*Your task*. Output exactly the lines below, starting with the line that has "Computed backbone of" and going on through the line that has "structure tokens, strides", both included, and no other lines.

*Input*.
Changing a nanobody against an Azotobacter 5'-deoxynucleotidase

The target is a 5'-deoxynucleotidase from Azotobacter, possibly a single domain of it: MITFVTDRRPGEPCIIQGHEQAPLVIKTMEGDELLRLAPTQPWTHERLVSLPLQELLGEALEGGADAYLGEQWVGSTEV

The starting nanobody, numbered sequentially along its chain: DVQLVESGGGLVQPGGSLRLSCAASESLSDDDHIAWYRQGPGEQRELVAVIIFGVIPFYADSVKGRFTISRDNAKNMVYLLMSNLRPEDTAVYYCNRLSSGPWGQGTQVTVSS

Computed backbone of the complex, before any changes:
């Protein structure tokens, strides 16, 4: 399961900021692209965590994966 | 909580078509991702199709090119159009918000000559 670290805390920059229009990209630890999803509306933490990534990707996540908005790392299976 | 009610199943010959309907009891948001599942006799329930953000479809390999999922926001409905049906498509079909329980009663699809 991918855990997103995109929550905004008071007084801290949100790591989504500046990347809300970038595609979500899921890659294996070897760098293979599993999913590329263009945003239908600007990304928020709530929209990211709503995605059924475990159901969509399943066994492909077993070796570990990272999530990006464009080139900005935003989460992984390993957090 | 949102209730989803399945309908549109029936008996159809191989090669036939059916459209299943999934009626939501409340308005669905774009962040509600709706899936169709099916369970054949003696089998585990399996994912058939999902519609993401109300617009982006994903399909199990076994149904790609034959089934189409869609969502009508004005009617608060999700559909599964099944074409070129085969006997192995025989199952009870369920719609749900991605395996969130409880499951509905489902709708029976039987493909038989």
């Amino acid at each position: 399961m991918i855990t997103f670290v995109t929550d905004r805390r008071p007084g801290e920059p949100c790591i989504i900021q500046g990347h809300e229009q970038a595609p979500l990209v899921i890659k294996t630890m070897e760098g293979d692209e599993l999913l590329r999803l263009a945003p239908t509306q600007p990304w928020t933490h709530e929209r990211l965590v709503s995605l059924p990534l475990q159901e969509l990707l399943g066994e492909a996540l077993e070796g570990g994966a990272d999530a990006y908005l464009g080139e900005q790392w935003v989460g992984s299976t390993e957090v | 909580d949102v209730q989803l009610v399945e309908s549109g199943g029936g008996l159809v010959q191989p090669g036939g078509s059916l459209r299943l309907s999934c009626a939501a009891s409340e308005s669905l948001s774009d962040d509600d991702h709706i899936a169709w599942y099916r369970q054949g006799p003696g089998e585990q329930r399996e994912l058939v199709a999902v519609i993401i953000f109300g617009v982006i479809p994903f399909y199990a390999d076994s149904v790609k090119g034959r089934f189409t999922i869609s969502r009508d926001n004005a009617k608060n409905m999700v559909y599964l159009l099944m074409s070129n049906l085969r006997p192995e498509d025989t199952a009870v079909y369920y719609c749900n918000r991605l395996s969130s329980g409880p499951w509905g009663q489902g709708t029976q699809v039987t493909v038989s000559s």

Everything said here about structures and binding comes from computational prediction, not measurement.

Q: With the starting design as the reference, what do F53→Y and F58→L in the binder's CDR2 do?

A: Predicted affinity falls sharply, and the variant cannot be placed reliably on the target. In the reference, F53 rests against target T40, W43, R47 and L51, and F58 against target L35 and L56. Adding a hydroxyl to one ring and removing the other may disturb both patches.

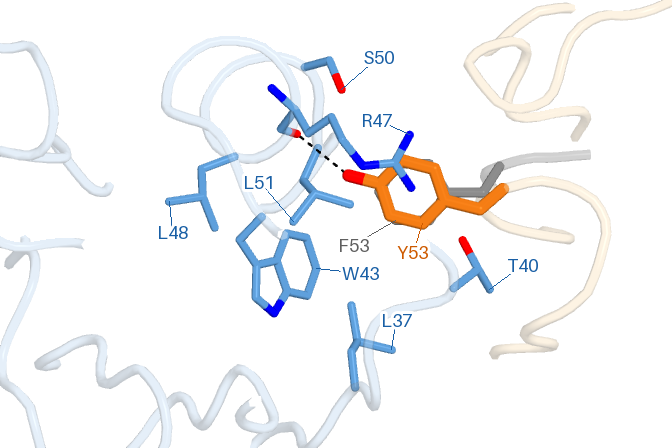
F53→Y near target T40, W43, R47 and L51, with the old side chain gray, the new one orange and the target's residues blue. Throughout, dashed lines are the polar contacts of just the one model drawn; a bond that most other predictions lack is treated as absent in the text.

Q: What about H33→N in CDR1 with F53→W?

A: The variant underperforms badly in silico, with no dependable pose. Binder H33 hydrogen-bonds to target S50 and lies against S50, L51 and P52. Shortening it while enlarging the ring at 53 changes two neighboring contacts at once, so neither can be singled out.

*Response to the task*.
Computed backbone of the complex, before any changes:
């Protein structure tokens, strides 16, 4: 399961900021692209965590994966 | 909580078509991702199709090119159009918000000559 670290805390920059229009990209630890999803509306933490990534990707996540908005790392299976 | 009610199943010959309907009891948001599942006799329930953000479809390999999922926001409905049906498509079909329980009663699809 991918855990997103995109929550905004008071007084801290949100790591989504500046990347809300970038595609979500899921890659294996070897760098293979599993999913590329263009945003239908600007990304928020709530929209990211709503995605059924475990159901969509399943066994492909077993070796570990990272999530990006464009080139900005935003989460992984390993957090 | 949102209730989803399945309908549109029936008996159809191989090669036939059916459209299943999934009626939501409340308005669905774009962040509600709706899936169709099916369970054949003696089998585990399996994912058939999902519609993401109300617009982006994903399909199990076994149904790609034959089934189409869609969502009508004005009617608060999700559909599964099944074409070129085969006997192995025989199952009870369920719609749900991605395996969130409880499951509905489902709708029976039987493909038989």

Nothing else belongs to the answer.